The remorse of Judas Iscariot
The fate of the criminal imagined by Adam Smith is rather favourable: if his remorse is sincere, he will be able to obtain “protection.” But the conclusion could have been more pessimistic. The New Testament offers an example: Judas Iscariot. It is known that Judas’ betrayal will lead to the death sentence of Jesus of Nazareth. He handed Jesus over to the religious authorities for a sum of money. But the Gospel according to St. Matthew tells us that the day after Jesus’ arrest, he presented himself to the chief priests to restitute the money. Here is the passage in question:
“When Judas, who had betrayed him, saw that Jesus was condemned, he was seized with remorse and returned the thirty pieces of silver to the chief priests and the elders. ‘I have sinned,’ he said, ‘for I have betrayed innocent blood.’ ‘What is that to us?’ they replied. ‘That’s your responsibility.’” (3)
In general, the word “remorse” is used to describe the psychological state that led Judas to return the money to the priests (4). Sometimes the verb “to repent” is used (5). But the two words, although considered synonymous, do not cover the same psychological reality. This is an important question, since we seek, through the example of Judas, to establish a conceptual link with the concept of consolation. This question deserves a brief examination.
Remorse and Repentance
The Greek verb used in the above passage is metamelomai [literally to change one’s care], which means “to have regrets about something, in the sense that one wishes it could be undone, be very sorry, regret; to change one’s mind about something, without focus on regret, change one’s mind, have second thoughts” (6) – but it is also translated as “to repent.” Rather, it is the verb metanoeó, which refers to the action of repentance – “to change one’s mind [literally meaning of meta-noeó]; to feel remorse, repent, be converted” (7). Matthew uses it, for example, at the beginning of his gospel. It is pronounced by John the Baptist, who preaches in the desert: “Repent, for the kingdom of heaven has come near” (Matthew 3:2). The distinction between remorse and repentance – between the verbs metamelomai and metanoeó – has often been commented on. Joseph Henry Thayer, for example, appreciated the relationship between the two terms:
“The distinctions so often laid down between these words [metamélomai and metanoeó], to the effect that the former expresses a merely emotional change the latter a change of choice, the former has reference to particulars, the latter to the entire life, the former signifies nothing but regret even though amounting to remorse, the latter that reversal of moral purpose known as repentance – seem hardly to be sustained by usage. But […] metanoeó is the fuller and nobler term, expressive of moral action and issues […].” (9)

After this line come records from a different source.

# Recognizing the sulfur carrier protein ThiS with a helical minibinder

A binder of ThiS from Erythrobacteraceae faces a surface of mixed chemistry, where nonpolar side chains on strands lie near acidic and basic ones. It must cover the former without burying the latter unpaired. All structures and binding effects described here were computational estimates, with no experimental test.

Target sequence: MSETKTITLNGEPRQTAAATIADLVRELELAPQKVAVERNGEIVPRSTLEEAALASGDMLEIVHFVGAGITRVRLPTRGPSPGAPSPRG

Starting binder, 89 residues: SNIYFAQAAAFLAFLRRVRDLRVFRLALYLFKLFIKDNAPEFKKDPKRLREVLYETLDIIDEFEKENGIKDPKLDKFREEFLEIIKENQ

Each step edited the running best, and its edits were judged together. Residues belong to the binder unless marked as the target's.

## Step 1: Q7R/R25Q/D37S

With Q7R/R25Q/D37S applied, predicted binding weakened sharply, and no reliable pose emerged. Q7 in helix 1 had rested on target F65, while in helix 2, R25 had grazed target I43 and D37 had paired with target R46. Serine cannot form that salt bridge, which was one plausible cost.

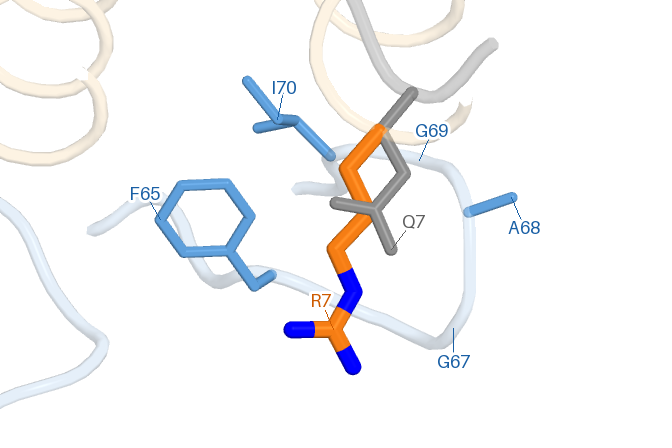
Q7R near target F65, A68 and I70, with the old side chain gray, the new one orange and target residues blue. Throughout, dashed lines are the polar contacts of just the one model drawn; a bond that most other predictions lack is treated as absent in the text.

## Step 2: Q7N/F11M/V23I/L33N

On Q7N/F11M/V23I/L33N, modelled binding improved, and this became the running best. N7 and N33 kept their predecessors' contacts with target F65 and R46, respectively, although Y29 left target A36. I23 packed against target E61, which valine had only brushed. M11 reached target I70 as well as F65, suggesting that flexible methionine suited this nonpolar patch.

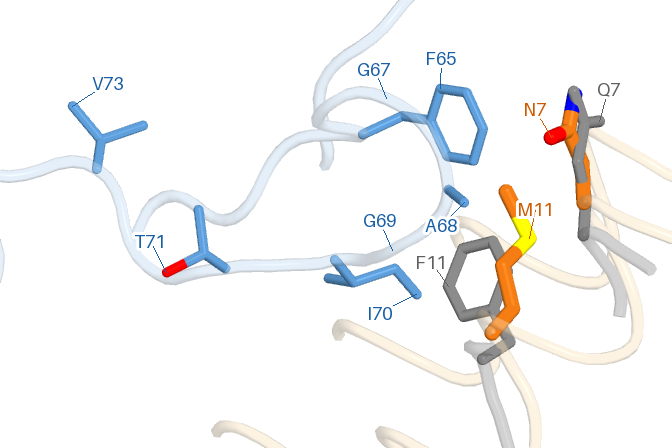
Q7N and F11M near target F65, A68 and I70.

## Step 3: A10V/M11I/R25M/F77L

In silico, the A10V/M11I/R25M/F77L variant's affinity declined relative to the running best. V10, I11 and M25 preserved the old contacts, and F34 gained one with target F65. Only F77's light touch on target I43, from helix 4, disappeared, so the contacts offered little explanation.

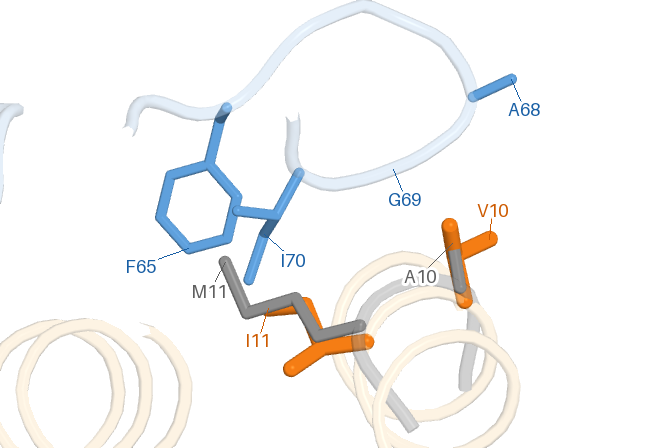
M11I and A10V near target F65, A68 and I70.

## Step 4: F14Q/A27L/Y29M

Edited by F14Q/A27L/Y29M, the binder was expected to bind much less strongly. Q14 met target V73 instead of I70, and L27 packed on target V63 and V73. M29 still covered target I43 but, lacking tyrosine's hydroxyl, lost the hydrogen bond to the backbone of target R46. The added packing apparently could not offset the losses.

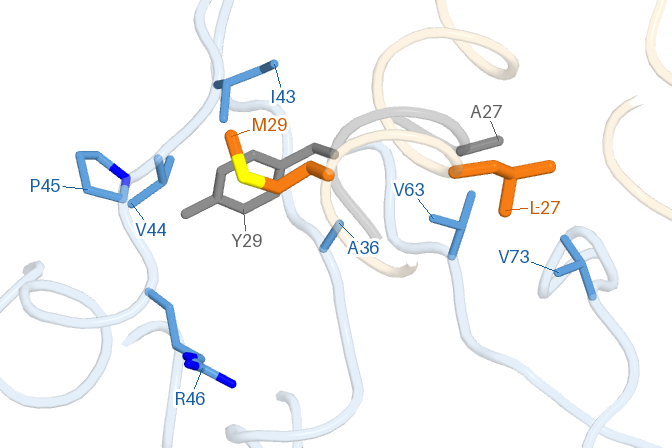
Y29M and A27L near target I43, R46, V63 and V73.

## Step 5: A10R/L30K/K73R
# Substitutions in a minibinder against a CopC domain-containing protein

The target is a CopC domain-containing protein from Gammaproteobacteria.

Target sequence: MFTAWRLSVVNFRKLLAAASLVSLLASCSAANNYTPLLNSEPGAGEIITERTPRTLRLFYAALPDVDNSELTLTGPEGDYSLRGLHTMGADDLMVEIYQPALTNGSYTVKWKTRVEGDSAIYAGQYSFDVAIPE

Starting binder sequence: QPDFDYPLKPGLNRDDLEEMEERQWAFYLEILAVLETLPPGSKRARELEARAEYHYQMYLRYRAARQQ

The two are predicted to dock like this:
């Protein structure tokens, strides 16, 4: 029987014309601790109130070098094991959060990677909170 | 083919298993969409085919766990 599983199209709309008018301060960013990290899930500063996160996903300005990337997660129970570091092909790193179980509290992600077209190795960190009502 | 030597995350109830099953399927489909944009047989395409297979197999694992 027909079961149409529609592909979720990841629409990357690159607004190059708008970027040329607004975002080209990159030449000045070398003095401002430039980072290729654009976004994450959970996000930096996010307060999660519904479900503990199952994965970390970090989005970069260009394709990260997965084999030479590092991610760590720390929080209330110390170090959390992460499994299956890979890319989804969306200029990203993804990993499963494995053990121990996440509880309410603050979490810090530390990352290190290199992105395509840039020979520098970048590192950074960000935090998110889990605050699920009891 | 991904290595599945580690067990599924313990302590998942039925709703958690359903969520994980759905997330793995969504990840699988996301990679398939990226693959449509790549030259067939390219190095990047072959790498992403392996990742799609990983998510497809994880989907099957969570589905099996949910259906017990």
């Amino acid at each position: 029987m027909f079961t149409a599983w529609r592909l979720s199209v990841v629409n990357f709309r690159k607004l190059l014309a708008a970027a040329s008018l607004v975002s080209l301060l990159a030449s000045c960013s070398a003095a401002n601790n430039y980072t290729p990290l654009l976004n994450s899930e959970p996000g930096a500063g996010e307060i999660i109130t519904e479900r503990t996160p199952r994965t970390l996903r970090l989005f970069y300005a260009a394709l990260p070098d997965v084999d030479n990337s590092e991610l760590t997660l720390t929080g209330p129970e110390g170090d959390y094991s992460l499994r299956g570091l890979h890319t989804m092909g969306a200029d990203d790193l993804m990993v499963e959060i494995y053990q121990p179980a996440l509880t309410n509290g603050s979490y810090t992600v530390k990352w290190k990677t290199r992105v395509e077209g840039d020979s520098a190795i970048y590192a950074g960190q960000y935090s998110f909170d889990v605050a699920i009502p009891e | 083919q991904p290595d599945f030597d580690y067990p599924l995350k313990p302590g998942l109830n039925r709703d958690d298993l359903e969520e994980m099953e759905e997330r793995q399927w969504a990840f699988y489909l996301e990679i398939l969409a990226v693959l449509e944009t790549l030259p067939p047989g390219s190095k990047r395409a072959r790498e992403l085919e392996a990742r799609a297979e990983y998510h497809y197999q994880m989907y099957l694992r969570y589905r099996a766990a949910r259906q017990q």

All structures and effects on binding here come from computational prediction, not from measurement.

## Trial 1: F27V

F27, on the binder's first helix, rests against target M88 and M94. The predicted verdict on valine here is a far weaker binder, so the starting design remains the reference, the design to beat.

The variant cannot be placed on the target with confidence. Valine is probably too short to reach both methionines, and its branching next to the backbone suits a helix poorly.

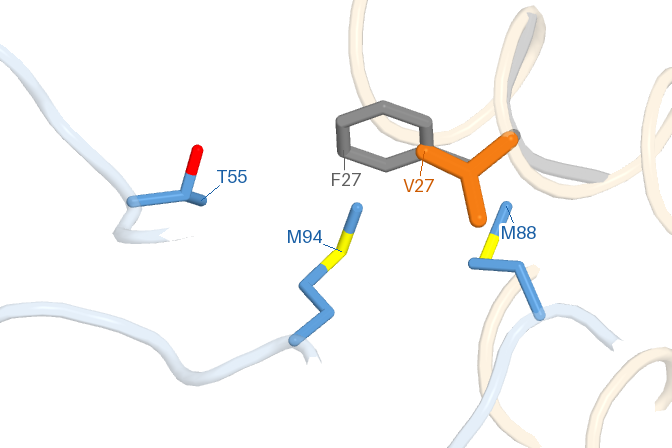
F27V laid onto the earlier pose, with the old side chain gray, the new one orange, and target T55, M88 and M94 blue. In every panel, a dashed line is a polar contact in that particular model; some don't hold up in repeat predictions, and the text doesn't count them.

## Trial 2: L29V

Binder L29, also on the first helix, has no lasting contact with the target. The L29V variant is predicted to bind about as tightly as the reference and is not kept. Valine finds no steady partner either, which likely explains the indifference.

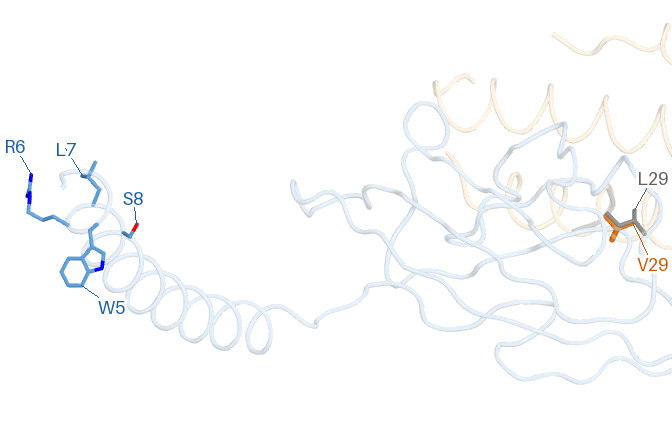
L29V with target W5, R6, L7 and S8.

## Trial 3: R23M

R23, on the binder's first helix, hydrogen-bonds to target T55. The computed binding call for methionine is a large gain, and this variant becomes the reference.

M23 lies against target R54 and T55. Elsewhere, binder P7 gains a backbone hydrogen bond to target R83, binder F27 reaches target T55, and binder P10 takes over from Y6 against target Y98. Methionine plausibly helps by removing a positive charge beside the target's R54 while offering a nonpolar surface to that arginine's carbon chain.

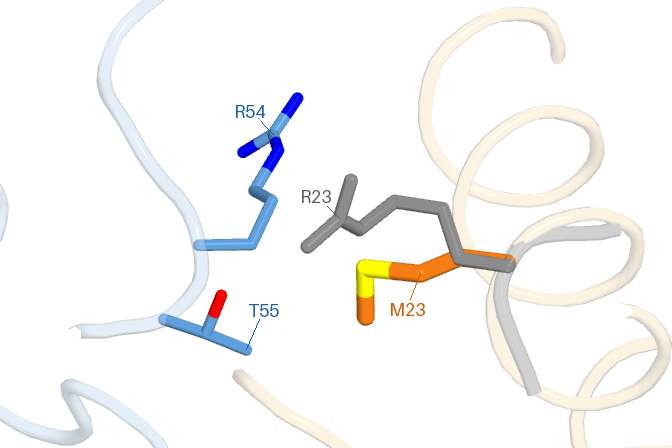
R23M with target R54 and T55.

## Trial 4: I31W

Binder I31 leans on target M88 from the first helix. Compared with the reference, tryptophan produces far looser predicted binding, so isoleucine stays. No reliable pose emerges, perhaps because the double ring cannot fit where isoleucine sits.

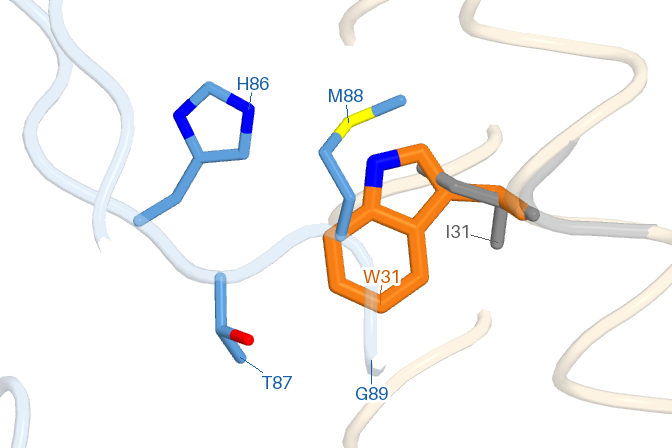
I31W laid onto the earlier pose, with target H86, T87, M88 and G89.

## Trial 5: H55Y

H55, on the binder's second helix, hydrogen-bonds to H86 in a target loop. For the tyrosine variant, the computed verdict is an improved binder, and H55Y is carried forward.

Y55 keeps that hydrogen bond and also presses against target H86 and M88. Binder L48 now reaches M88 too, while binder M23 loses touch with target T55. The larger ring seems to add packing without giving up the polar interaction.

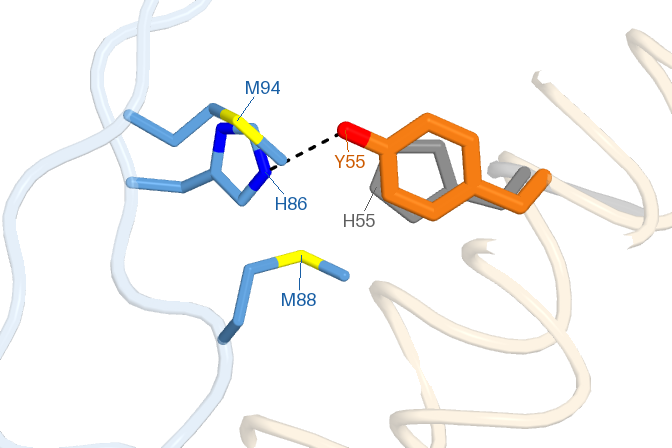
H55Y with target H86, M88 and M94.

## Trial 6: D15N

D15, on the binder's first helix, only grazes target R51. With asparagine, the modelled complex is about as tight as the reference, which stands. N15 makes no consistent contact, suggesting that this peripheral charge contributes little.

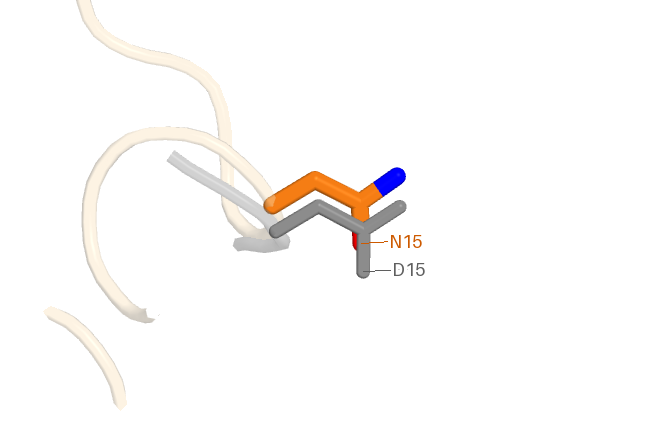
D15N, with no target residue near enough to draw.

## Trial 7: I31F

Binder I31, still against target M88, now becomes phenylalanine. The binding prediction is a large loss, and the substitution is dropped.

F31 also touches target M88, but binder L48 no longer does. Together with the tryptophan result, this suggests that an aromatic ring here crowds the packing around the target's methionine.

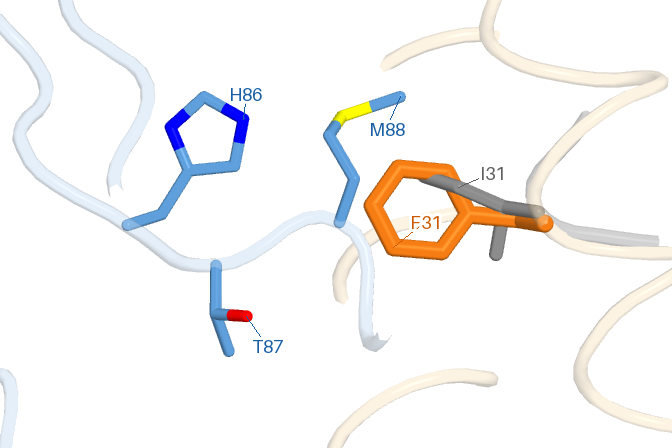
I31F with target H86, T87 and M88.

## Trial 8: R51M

But the two words do not only have a different value. In their lexicon of the Greek language of the New Testament, Johannes Louw and Eugene Nida do not classify them in the same category. One (metamelomai) belongs to attitudes and emotions, the other (metanoeó) to Behavior and related states (10). Specifically, metamelomai (“to feel regret as the result of what one has done”) belongs to the sub-category Sorrow, Regret, while metanoeó (“to change one’s way of life as the result of a complete change of thought and attitude with regard to sin and righteousness”) belongs to the sub-category Change behavior – as, indeed, do the terms we are now discussing.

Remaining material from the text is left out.